Nachdem die Umbaupausen mit je einer viertel Stunde eher knapp bemessen sind, muss an dieser Stelle auch die Organisation des Abends gelobt werden: Mit der durchaus akzeptablen Verschiebung von insgesamt nur einer Viertelstunde im Vergleich zum aushängenden Spielplan ist es um 4.30 Uhr dann endlich Zeit für die Schweden mit dem Wolf im Logo, für die der Tag, an dem sie nach Finntroll und Primordial auf die Bretter durften, wohl auf ewig ganz besonders in Erinnerung bleiben wird: Die Schweden MÅNEGARM sind nun also als letzte Band des Abends an der Reihe, ihre sehr individuelle Mischung aus Pagan, Viking und Black Metal unter’s, für die späte Stunde doch immer noch recht zahlreich vertretene, Volk zu bringen.Waren Catamenia auf der Bühne eher verhalten, sieht es bei den „Headlinern“ nun gleich ganz anders aus: Vorallem E-Geiger Janne Liljeqvist ist kaum zu bändigen und wuselt stets über die Bühne. Jedoch auch Sänger Erik Grawsiö sowie der Rest der Truppe lassen sich nicht lumpen und wecken so auch den letzten Fan noch ein Mal auf.
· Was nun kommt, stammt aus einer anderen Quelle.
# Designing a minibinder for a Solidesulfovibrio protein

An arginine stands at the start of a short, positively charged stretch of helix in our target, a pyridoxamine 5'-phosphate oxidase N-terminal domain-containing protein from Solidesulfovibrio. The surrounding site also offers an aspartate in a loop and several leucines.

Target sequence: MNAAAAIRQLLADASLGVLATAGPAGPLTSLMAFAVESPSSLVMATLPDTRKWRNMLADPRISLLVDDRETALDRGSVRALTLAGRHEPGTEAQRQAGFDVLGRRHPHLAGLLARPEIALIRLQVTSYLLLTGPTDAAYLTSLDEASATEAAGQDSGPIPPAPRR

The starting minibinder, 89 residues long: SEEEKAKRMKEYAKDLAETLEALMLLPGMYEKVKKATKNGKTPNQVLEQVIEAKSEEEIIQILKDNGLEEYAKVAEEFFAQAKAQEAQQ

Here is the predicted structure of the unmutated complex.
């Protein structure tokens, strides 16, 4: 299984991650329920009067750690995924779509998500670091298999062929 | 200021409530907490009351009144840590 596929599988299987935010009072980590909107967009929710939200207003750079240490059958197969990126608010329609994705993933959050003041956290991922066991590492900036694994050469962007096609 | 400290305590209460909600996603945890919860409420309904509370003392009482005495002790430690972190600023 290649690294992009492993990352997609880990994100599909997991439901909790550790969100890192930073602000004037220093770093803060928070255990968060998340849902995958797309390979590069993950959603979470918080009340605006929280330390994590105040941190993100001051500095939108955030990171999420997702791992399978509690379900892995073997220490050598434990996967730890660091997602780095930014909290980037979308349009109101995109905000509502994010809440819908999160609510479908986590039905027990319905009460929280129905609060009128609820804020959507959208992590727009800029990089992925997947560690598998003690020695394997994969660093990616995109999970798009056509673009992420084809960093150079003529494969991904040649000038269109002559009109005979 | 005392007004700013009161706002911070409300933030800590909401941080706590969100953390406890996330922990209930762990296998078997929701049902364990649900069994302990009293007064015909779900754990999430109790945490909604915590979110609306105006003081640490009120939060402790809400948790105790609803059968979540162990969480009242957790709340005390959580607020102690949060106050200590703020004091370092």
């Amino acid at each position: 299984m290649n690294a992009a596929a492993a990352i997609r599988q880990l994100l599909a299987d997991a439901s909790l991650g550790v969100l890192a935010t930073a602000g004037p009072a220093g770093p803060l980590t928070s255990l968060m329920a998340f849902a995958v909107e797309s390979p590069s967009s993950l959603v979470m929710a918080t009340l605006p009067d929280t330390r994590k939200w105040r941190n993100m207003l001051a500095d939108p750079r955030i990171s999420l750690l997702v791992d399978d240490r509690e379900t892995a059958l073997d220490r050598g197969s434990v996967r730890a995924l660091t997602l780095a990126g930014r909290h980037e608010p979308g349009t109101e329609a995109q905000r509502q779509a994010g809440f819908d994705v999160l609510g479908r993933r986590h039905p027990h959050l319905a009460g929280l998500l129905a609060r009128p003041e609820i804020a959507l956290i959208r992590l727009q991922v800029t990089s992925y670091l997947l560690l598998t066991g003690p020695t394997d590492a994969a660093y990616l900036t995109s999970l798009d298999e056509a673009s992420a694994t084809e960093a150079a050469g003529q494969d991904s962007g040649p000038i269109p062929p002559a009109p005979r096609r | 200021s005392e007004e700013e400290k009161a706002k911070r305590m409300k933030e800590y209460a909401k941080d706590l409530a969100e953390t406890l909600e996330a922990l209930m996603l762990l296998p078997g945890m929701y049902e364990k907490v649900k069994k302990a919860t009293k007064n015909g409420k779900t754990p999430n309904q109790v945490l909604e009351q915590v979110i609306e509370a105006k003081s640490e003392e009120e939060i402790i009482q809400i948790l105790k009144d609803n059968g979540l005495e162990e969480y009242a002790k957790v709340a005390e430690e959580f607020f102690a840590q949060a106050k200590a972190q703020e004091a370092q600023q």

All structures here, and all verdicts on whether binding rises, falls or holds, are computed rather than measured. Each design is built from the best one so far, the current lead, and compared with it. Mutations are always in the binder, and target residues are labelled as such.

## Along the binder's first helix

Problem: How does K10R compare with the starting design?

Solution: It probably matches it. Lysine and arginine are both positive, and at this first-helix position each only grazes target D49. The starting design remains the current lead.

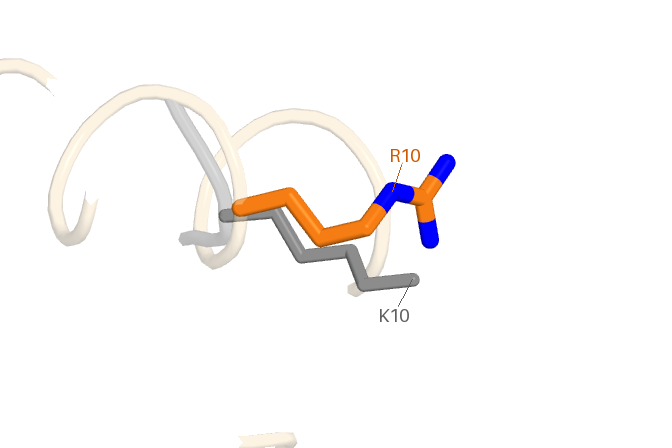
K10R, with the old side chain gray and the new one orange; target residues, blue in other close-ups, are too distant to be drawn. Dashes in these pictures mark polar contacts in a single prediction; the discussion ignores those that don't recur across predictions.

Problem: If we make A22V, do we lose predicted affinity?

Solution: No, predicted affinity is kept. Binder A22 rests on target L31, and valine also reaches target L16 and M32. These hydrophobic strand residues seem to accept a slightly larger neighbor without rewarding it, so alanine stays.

Headbangen, „HeyHey“-Chöre und Mitklatschen, das volle Programm wird noch ein letztes Mal gefordert und von den tapferen und standhaften Metalheads im Publikum, die nun ja schon geschlagene elf Stunden vor Ort sind, hingebungsvoll geliefert, so dass mit den letzten Klängen von MÅNEGARM nicht nur ein Konzert, sondern ein ganz besonderer Abend zu Ende geht, den wohl keiner der Beteiligten so schnell vergessen oder, viel wichtiger noch, in schlechter Erinnerung behalten wird.

Der Verlauf des Abends hat vor Allem eines gezeigt: Wenn alle an einem Strang ziehen, in diesem Fall Veranstalter, Bands und Fans, kann man aus den widrigsten Umständen etwas positives machen. Großes Lob an alle Beteiligten, dass die Sache so reibungslos, friedlich und am ende erfolgreich verlaufen ist. Und so lässt sich mit großer Genugtuung das Endergebnis verkünden: Jesus-Odin: 1: 2 (nach Verlängerung).